• **Assigned task**
Below are several entries. Transcribe exactly those lines that fall from the one with "How do they meet?" through the one with "A: That isoleucine, Ile32, touches", end lines included.

Data to examine START

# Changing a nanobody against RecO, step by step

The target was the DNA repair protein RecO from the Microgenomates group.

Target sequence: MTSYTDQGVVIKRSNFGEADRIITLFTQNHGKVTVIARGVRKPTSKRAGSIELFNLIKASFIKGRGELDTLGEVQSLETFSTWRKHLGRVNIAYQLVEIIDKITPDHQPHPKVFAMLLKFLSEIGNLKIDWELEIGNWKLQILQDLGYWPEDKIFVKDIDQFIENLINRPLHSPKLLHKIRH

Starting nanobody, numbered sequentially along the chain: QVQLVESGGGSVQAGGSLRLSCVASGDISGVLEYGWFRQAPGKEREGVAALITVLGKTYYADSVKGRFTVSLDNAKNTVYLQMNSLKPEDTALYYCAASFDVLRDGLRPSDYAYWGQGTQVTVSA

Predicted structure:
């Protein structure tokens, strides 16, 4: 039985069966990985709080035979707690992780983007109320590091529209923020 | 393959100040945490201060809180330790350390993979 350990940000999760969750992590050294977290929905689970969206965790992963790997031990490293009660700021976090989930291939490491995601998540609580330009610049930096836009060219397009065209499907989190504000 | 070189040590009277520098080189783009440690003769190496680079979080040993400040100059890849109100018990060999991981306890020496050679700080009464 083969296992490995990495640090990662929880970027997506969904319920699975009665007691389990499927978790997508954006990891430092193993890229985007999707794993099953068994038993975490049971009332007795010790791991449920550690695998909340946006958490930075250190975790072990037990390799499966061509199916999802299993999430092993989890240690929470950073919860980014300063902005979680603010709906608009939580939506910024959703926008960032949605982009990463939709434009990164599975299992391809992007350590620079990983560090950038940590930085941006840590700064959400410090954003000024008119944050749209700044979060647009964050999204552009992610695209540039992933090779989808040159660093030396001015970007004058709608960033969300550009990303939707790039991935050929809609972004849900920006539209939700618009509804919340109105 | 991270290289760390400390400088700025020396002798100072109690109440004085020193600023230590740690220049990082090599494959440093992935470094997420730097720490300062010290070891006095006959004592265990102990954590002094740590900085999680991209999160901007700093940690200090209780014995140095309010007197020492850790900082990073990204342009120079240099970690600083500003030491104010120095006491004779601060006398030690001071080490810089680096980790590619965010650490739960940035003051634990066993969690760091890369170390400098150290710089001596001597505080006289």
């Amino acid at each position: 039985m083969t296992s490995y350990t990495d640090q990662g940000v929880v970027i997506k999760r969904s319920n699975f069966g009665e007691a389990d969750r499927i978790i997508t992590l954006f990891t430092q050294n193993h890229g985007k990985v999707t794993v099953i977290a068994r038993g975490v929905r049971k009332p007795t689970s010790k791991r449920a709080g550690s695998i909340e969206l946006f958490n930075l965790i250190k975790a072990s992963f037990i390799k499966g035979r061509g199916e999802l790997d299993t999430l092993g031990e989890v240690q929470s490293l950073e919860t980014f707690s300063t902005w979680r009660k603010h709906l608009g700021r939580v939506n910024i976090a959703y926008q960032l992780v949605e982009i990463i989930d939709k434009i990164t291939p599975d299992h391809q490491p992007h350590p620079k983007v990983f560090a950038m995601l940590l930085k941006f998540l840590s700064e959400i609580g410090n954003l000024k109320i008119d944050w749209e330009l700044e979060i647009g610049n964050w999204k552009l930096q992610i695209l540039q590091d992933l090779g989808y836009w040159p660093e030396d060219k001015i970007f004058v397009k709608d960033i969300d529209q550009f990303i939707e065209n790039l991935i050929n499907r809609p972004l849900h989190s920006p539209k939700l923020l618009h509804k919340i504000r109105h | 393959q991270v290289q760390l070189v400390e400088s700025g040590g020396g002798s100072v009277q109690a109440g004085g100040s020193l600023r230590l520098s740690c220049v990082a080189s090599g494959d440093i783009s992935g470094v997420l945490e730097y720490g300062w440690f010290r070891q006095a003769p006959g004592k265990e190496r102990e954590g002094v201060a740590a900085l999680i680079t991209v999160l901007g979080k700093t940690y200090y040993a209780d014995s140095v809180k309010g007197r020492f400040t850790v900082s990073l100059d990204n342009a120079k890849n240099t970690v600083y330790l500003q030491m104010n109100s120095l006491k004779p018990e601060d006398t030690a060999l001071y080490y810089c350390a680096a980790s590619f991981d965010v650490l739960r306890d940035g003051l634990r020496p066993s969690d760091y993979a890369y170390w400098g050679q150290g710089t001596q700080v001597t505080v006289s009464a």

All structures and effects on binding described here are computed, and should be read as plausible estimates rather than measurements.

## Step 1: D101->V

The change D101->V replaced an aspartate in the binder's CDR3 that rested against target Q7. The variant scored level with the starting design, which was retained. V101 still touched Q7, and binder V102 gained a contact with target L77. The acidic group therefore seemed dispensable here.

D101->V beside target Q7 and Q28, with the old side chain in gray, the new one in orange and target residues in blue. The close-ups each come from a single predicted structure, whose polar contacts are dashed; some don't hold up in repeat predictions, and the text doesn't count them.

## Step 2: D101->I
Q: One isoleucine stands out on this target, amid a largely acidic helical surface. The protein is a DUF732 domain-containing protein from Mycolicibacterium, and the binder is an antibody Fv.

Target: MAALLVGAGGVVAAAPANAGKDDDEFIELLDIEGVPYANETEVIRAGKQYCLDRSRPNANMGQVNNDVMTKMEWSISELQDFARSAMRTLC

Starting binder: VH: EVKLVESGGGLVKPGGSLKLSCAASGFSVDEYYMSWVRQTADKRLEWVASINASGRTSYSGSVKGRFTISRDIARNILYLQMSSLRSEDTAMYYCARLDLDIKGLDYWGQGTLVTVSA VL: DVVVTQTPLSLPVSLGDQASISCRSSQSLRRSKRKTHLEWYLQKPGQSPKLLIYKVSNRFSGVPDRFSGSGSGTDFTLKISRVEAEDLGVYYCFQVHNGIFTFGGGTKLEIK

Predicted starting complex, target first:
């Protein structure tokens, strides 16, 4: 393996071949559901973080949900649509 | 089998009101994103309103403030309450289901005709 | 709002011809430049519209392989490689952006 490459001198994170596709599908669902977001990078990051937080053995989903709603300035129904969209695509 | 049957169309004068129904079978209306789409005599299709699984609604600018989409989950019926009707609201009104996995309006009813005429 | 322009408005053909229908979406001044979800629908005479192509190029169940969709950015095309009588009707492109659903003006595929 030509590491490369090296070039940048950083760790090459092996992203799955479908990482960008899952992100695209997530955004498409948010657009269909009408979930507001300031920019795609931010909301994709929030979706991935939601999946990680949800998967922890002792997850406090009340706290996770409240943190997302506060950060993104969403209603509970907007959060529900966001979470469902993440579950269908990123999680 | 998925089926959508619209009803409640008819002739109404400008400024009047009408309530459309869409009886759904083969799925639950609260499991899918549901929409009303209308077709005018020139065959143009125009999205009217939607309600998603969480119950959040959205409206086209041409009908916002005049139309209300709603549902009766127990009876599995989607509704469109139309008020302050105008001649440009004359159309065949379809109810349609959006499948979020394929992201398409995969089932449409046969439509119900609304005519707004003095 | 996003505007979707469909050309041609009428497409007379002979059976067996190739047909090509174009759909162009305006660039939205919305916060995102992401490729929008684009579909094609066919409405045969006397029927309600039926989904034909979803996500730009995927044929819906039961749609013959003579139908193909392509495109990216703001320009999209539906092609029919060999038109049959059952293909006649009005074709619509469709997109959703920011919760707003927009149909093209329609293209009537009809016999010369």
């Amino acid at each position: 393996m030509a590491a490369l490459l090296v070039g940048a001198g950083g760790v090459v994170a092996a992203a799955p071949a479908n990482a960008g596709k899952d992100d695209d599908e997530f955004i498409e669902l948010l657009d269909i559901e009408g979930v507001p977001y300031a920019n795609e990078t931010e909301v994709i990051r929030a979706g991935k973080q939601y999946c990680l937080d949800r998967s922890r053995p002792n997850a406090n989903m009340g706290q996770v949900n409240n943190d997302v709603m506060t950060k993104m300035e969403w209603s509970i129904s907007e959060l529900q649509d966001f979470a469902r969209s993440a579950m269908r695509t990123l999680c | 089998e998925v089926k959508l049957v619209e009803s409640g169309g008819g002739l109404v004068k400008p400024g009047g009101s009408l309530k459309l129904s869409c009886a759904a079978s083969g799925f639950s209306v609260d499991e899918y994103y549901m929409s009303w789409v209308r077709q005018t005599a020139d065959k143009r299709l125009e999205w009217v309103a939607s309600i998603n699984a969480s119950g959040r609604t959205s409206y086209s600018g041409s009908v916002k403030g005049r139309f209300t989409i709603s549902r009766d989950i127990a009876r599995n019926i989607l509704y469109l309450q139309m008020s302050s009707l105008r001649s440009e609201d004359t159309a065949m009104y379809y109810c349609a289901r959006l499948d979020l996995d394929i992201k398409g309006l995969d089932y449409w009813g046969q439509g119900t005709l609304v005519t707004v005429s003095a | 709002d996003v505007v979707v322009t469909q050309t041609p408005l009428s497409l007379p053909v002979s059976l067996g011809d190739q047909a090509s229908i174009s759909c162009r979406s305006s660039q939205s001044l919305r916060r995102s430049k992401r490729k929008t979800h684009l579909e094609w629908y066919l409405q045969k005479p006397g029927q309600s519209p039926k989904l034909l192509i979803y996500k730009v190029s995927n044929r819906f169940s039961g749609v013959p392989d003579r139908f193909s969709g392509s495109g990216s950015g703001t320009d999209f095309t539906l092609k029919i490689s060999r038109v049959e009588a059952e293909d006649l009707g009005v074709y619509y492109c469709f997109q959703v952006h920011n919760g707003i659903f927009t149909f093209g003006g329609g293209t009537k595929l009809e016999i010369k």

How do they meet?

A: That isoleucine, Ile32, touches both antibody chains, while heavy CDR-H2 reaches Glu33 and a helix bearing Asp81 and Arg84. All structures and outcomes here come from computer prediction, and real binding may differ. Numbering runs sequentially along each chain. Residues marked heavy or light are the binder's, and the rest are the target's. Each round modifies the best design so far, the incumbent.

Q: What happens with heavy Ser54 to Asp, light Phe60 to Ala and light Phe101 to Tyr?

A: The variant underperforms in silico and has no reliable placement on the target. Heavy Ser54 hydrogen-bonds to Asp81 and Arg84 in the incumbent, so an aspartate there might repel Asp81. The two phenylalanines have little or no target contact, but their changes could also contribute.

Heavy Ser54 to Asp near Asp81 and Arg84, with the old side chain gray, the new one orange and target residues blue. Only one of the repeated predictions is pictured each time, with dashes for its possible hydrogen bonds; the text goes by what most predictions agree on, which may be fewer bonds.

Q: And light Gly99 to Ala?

Data to examine END

• **Exercise response**
How do they meet?

A: That isoleucine, Ile32, touches both antibody chains, while heavy CDR-H2 reaches Glu33 and a helix bearing Asp81 and Arg84. All structures and outcomes here come from computer prediction, and real binding may differ. Numbering runs sequentially along each chain. Residues marked heavy or light are the binder's, and the rest are the target's. Each round modifies the best design so far, the incumbent.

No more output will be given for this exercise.